The Salt Lake branch of the NAACP is asking the U.S. Justice Department to investigate the death of 22-year-old black man Darrien Hunt. Hunt was shot and killed by Saratoga Springs police officers back in September. 

The Hunt Family, the NAACP and attorneys for the family say Utah County Attorney Jeff Buhman is withholding key information from the public about the September 10th shooting. That’s why they’re asking the Justice Department to step in. Hunt family attorney Bob Sykes says he believes Saratoga Springs Police officers, Matt Schauerhamer and Nicholas Judson did use excessive force when they shot Hunt six times outside a Panda Express after he allegedly lunged at the officers with a Samurai Sword.   

“This is a tragic case and a case that cries out for a solid, fair investigation,” Sykes says. “And I don’t think we had that, sadly from the Utah County Attorney’s office.”

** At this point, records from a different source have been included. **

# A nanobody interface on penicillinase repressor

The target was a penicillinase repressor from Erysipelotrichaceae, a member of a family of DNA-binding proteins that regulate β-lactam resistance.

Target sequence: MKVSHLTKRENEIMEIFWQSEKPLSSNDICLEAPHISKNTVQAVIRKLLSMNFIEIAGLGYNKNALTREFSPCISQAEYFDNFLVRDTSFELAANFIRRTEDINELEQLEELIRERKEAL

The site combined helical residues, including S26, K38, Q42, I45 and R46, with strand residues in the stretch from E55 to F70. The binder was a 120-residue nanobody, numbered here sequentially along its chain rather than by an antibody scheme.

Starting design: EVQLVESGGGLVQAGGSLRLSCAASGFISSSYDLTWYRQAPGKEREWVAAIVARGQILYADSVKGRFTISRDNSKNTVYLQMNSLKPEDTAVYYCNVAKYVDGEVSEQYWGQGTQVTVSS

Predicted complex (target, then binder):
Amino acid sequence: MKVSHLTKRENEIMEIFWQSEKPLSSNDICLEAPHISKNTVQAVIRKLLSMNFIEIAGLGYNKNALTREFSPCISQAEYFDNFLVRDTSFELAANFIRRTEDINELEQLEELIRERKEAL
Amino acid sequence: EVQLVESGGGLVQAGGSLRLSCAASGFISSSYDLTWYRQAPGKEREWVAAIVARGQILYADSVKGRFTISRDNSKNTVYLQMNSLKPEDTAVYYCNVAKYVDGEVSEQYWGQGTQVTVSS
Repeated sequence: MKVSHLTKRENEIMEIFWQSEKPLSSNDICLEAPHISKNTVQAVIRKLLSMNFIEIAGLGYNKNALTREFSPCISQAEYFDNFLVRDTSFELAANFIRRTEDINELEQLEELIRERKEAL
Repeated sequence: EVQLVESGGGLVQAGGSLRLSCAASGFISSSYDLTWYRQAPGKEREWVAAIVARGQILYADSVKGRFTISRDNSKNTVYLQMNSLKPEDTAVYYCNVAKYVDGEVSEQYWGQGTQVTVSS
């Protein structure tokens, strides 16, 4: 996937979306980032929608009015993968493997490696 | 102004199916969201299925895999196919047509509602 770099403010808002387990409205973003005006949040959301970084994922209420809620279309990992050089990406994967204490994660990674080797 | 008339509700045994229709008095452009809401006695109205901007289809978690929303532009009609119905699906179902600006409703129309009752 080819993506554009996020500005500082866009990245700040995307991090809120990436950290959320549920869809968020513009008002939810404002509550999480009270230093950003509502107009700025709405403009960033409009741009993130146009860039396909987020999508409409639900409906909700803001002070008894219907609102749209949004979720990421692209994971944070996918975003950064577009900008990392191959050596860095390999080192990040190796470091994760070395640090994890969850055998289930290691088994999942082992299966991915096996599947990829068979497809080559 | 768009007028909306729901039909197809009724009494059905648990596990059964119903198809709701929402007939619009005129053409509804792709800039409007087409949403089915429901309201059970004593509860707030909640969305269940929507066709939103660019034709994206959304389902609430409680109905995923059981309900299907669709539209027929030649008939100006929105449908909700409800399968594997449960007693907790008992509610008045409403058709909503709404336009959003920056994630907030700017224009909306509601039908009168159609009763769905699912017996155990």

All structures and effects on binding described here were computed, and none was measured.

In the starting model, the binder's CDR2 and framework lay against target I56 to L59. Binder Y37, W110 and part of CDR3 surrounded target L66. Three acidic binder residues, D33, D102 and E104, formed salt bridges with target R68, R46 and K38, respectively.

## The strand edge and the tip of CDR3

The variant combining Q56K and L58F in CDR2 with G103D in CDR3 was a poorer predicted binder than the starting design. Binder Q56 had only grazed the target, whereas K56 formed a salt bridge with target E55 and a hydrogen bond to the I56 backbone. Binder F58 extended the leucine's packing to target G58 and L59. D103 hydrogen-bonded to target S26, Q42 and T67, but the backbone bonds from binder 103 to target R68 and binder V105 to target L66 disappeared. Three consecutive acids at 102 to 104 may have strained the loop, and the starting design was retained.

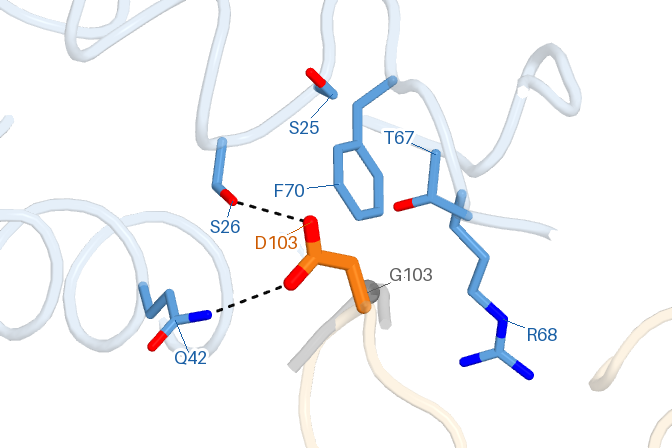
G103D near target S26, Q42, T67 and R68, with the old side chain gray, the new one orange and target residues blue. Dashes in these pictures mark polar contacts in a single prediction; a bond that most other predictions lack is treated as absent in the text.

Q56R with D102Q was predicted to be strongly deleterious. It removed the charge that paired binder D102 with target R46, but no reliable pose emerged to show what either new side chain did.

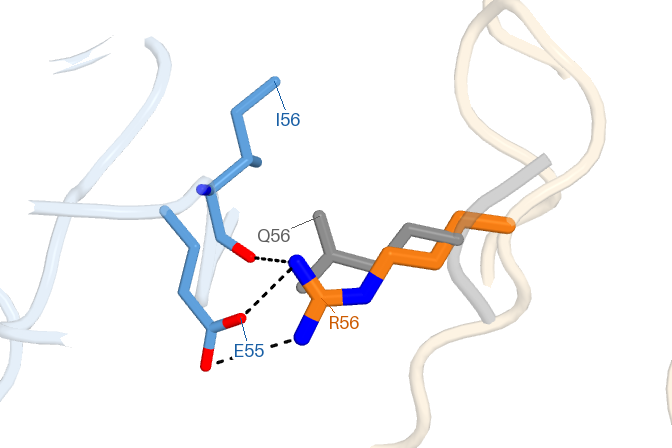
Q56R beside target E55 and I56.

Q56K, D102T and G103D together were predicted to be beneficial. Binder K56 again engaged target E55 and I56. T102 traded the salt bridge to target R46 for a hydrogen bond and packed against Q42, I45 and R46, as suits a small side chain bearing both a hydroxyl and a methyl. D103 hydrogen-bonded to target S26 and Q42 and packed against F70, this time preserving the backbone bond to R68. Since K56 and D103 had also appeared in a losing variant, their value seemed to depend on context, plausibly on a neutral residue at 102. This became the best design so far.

Last week, Utah County Attorney Jeff Buhman announced the office ruled the officers were legally justified in their actions.

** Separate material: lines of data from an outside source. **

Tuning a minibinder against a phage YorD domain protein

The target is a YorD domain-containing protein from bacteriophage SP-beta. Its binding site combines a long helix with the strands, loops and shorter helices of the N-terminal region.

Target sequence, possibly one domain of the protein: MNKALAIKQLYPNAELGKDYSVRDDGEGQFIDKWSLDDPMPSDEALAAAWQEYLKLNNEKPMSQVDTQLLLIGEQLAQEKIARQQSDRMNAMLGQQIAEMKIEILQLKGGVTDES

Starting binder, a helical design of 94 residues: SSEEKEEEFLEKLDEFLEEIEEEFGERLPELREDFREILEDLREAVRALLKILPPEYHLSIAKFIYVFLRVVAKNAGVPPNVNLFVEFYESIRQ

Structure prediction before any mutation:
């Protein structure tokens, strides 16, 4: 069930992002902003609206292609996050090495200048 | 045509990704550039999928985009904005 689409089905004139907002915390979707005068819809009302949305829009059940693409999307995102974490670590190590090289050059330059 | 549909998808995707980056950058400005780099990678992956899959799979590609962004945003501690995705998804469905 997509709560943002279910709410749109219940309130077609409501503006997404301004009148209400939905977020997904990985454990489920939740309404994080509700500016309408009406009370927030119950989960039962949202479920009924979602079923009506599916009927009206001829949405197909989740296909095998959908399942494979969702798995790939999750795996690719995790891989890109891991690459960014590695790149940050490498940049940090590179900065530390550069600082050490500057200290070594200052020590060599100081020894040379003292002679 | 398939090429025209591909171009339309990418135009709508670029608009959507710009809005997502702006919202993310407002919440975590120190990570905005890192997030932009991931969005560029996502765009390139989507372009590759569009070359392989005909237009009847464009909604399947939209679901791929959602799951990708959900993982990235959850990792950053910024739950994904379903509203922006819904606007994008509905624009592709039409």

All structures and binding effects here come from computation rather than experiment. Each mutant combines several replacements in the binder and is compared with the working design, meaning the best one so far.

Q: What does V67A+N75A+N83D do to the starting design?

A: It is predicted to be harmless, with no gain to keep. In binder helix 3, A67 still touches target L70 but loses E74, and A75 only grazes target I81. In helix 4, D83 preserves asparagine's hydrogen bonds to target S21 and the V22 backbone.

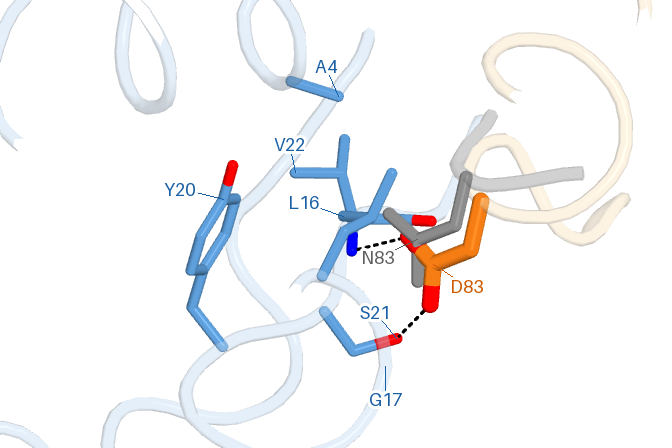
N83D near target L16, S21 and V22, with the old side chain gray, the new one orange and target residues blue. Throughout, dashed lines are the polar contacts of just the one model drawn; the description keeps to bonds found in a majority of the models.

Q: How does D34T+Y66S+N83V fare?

Jeanetta Williams is President of the NAACP Salt Lake Branch. She says her organization disagrees with Buhman’s assessment. She and other local NAACP members want Justice Department officials to determine if Hunts Civil Rights were violated and whether race was a factor.  She hopes the investigation will lead to officers across the state wearing body cameras and changes in how officials review “use of force” incidents. 

“The NAACP is seeking transparency and accountability,” Williams says. “We do not want young people to look at police officers as their executioners but as authority of safety.”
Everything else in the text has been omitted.